Diverse sources worth interviewing
Like Wired’s story, talking to an entrepreneur who’s made money from dropshipping—especially if they’re willing to talk about doing it on Etsy and/or Depop—is a great peek behind the curtain. You shouldn’t have to dig too hard, since there are plenty of folks who want to tell someone how to make money this way. I’ll suggest eCom Babes again here, since they’re female-founded-and-focused; a rarity in the world of digital entrepreneurs.
Jill Simeone, Etsy’s Chief Legal Officer, would be the top-level insight into the company’s policies, language, and attitude surrounding dropshipping.
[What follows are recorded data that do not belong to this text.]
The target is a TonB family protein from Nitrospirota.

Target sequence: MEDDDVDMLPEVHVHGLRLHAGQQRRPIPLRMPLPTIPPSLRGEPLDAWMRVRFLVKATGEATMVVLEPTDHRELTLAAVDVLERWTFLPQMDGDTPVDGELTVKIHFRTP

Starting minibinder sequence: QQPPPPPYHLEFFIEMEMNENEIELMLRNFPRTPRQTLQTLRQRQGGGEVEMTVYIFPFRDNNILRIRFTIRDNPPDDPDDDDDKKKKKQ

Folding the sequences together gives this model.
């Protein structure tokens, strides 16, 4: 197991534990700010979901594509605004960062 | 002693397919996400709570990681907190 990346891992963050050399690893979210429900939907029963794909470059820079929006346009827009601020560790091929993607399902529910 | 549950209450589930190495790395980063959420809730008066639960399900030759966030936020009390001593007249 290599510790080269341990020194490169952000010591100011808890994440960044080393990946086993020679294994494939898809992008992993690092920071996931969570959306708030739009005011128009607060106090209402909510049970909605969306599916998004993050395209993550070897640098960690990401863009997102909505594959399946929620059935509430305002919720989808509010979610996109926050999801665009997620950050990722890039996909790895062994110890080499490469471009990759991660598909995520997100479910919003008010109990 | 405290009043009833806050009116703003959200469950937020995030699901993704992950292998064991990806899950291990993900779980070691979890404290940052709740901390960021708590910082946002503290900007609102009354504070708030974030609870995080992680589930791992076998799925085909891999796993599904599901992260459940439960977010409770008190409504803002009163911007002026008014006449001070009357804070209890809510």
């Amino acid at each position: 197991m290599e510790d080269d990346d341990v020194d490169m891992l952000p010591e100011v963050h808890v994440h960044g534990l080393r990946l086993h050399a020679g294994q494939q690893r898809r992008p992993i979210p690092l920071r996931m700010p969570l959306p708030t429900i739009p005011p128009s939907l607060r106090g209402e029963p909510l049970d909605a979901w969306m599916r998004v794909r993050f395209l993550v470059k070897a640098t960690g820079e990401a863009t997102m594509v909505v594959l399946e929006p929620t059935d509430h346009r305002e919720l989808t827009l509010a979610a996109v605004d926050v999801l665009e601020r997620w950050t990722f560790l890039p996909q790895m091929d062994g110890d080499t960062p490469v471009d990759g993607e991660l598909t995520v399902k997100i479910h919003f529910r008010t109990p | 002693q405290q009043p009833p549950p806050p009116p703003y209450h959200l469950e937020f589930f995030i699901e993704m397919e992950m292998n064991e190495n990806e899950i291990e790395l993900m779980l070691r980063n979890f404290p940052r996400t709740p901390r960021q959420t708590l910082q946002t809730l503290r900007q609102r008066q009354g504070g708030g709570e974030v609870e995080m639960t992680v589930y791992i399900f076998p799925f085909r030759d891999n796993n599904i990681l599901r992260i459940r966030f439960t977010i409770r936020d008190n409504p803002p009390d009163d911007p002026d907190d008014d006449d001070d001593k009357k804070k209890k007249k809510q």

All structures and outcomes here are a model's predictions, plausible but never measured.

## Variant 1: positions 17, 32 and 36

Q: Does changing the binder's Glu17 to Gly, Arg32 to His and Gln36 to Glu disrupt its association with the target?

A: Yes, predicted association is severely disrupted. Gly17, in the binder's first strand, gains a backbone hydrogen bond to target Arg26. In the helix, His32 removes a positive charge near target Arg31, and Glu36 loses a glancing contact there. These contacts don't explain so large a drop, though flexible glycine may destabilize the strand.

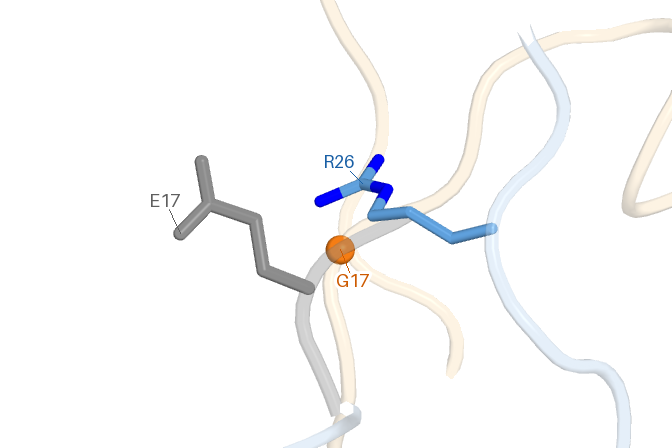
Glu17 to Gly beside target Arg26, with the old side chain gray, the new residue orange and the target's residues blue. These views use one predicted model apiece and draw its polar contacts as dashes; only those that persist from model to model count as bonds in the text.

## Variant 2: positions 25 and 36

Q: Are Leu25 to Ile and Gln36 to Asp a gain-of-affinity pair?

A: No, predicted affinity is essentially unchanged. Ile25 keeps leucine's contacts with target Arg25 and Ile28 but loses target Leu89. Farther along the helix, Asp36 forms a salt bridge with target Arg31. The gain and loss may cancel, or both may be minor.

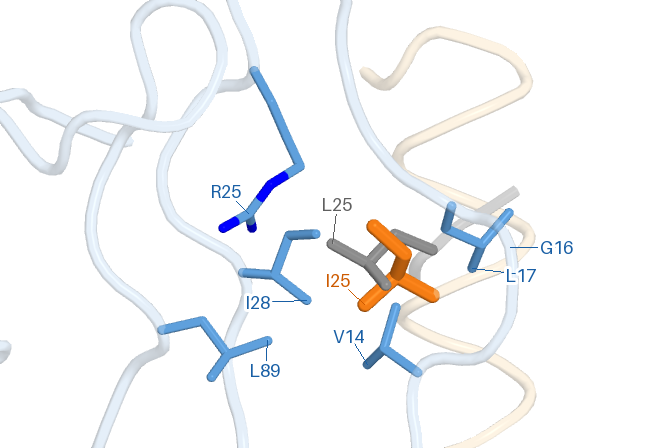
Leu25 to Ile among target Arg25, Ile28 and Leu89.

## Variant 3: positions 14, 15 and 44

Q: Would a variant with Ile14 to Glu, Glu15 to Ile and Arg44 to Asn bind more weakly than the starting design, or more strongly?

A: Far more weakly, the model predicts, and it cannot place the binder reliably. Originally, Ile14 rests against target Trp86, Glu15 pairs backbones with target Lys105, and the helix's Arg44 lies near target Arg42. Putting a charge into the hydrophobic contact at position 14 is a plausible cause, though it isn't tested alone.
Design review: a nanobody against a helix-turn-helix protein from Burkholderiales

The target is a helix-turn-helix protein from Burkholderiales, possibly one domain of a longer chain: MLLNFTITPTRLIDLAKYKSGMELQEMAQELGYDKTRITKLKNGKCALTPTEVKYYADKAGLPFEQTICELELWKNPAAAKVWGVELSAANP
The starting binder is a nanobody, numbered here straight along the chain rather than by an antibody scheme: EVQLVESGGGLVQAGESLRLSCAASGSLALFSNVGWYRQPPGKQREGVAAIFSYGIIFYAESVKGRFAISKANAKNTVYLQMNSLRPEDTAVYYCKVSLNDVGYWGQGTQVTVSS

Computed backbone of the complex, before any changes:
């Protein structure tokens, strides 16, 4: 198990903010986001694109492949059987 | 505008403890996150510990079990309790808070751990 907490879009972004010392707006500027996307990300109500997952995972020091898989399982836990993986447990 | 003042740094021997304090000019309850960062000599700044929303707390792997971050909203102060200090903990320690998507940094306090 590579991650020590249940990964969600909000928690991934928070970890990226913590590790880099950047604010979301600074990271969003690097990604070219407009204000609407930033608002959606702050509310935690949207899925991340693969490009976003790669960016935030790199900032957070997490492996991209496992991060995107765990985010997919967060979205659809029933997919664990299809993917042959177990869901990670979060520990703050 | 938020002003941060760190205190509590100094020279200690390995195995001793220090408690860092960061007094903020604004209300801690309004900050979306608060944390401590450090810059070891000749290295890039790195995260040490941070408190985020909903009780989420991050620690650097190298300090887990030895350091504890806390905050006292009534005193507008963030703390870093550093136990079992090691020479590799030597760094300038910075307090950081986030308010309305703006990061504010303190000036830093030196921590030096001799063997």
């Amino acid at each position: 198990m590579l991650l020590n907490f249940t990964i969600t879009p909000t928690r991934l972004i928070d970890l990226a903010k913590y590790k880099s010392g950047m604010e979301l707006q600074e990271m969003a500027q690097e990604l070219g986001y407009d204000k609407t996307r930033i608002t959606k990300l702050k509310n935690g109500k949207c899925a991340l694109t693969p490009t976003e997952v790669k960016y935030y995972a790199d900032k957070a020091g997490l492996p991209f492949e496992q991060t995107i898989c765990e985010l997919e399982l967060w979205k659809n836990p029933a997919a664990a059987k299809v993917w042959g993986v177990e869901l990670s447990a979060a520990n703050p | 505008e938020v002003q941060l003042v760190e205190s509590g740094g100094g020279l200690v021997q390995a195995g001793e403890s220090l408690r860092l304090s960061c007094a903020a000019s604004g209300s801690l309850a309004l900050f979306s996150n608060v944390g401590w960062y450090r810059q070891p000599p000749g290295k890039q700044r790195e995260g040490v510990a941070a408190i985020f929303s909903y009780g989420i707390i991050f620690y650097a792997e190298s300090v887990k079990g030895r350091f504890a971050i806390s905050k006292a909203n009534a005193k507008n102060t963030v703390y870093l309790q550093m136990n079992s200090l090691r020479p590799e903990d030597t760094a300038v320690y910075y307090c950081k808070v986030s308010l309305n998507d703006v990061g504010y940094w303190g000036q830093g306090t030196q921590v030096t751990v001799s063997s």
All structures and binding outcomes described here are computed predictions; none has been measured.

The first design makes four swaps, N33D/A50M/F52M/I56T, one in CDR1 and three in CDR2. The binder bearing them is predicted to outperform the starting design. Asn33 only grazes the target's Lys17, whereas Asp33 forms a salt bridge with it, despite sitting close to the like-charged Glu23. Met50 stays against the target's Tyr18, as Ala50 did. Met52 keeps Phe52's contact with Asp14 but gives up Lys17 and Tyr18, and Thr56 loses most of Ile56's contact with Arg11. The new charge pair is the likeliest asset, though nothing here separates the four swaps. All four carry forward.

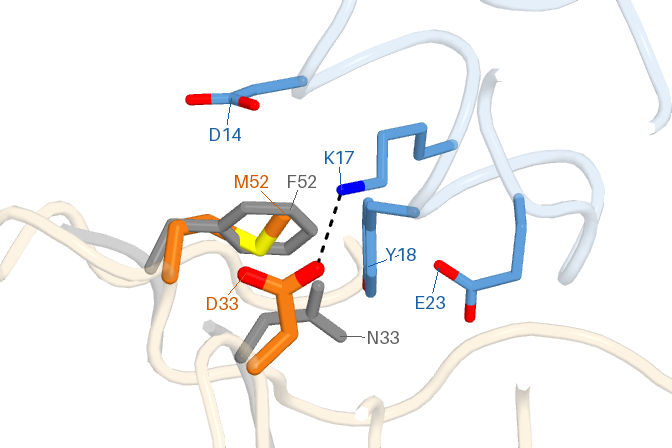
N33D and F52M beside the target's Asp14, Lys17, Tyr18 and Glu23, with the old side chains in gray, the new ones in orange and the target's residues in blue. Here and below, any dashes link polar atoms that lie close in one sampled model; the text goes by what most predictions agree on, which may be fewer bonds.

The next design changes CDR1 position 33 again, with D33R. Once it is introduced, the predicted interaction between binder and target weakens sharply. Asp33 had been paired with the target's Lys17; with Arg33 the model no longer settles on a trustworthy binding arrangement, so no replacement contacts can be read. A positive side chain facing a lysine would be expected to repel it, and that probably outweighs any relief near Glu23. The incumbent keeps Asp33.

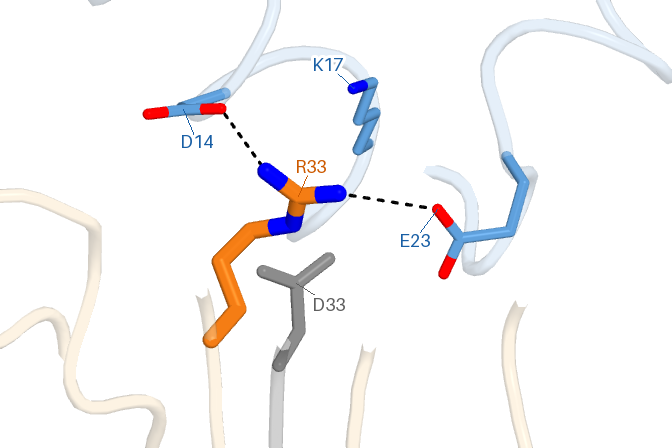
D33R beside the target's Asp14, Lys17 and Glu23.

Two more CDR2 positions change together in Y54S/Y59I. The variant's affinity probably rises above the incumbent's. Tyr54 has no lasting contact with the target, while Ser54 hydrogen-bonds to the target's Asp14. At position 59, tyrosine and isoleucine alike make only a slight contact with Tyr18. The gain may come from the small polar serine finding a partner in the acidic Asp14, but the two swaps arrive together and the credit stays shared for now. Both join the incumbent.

Jessica Doyle, their Vice President of Global Communications and Engagement Marketing could likely speak to the potential damages of dropshipping to PR and goodwill, too.
PUBLICATIONS TO PITCH TO
The Cut covers all aspects of style and shopping.
The Verge is Vox’s tech and culture vertical—dropshipping and eCommerce fall right on that midpoint.
Slate adores the business and weirdness of the internet in long-form analysis.